Build in quality: prevent quality problems (quality assurance), detect quality problems (quality control)
The three steps described above represent a sequential process. However, it is a fundamental part of a manufacturing engineering approach to build in quality considerations throughout the whole of design to commissioning the project. In UK Biobank we have implemented ISO:9001:2000 throughout the organization. This quality management system sets standards for any part of the organization that has the potential to impact the sample of data resource. In the context of the laboratory systems, it has been used to implement quality assurance and quality control procedures for the prevention and detection of quality problems. For example, UK Biobank has worked with manufacturers to develop blood collection tubes labelled with unique barcodes (Figure 3). These barcodes link the participants in the assessment centres to their blood and urines samples in a secure and anonymous way that prevents data entry errors. They also prevent operators in the laboratory incorrectly processing the samples because the automation is programmed to recognize specific barcodes for specific protocols.
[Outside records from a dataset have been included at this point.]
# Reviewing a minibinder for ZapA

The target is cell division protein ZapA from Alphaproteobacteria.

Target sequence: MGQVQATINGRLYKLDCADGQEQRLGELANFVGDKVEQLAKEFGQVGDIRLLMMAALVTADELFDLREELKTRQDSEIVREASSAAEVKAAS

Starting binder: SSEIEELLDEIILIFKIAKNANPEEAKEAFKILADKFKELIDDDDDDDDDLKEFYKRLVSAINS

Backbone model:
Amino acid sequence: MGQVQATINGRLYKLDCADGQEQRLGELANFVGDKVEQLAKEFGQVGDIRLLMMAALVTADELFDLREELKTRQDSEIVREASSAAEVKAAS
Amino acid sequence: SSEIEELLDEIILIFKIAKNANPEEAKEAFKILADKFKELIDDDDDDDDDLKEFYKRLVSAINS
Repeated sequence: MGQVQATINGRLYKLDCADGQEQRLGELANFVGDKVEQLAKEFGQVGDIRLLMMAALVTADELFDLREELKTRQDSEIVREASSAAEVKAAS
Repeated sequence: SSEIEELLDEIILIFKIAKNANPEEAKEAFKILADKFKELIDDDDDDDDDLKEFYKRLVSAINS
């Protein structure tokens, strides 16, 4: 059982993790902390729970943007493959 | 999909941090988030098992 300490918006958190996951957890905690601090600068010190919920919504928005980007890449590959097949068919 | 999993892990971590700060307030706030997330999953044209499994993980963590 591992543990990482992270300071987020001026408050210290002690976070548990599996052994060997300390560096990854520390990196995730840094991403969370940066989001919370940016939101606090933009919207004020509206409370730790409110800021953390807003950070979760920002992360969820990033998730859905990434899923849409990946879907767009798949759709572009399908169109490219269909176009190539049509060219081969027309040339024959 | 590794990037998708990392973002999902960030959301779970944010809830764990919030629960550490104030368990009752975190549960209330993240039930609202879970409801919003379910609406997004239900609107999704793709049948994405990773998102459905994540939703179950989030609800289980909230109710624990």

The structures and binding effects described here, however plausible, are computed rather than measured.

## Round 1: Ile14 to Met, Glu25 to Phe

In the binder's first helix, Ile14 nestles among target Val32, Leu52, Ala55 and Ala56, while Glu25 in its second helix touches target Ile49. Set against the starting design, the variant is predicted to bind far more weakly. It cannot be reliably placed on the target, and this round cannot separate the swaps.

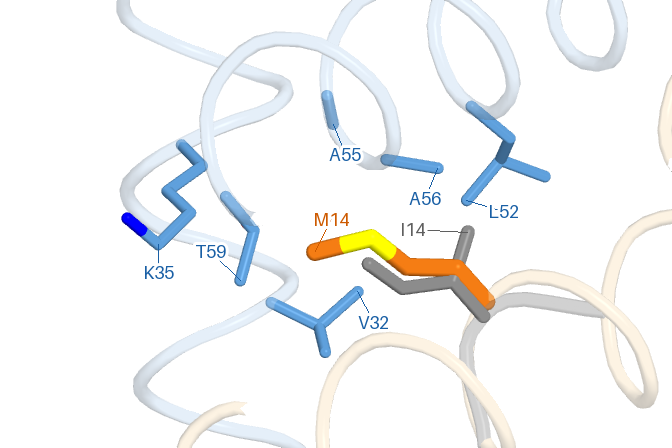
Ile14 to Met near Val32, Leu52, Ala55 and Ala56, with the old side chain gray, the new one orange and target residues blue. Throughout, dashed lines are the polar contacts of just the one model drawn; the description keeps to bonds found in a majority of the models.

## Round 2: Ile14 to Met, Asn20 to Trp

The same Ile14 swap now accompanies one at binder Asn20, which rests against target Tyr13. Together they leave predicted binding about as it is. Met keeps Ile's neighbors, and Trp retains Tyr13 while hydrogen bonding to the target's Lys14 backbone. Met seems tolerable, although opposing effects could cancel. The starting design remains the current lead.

A UK Biobank blood collection tube showing the unique barcode that links the tube to a specific participant and identifies the tube type to the automation ensuring correct processing. The first three characters identify the tube type e.g. 007 = Acid citrate dextrose tube. The code also contains a Modulus10 checksum, an algorithm that is used to confirm that the label or manually typed human readable number has been entered correctly
Discussion
The process of design through to commissioning of the UK Biobank sample handling and storage facilities has taken about three years and has followed principles used in manufacturing engineering. Rather than focussing purely on technology, it has addressed all aspects of process, IT, facilities, people and technology in parallel with the development of the protocol. We now have a robust facility that is capable of operating at high-throughput and to high-quality standards that will process and store the samples securely for many years. In the preface to this supplement the authors note that they hope that the information will be useful to other groups planning similar studies. The principles described here are an important component of building a large Biobank and should not be overlooked.
Conflict of interest: None declared.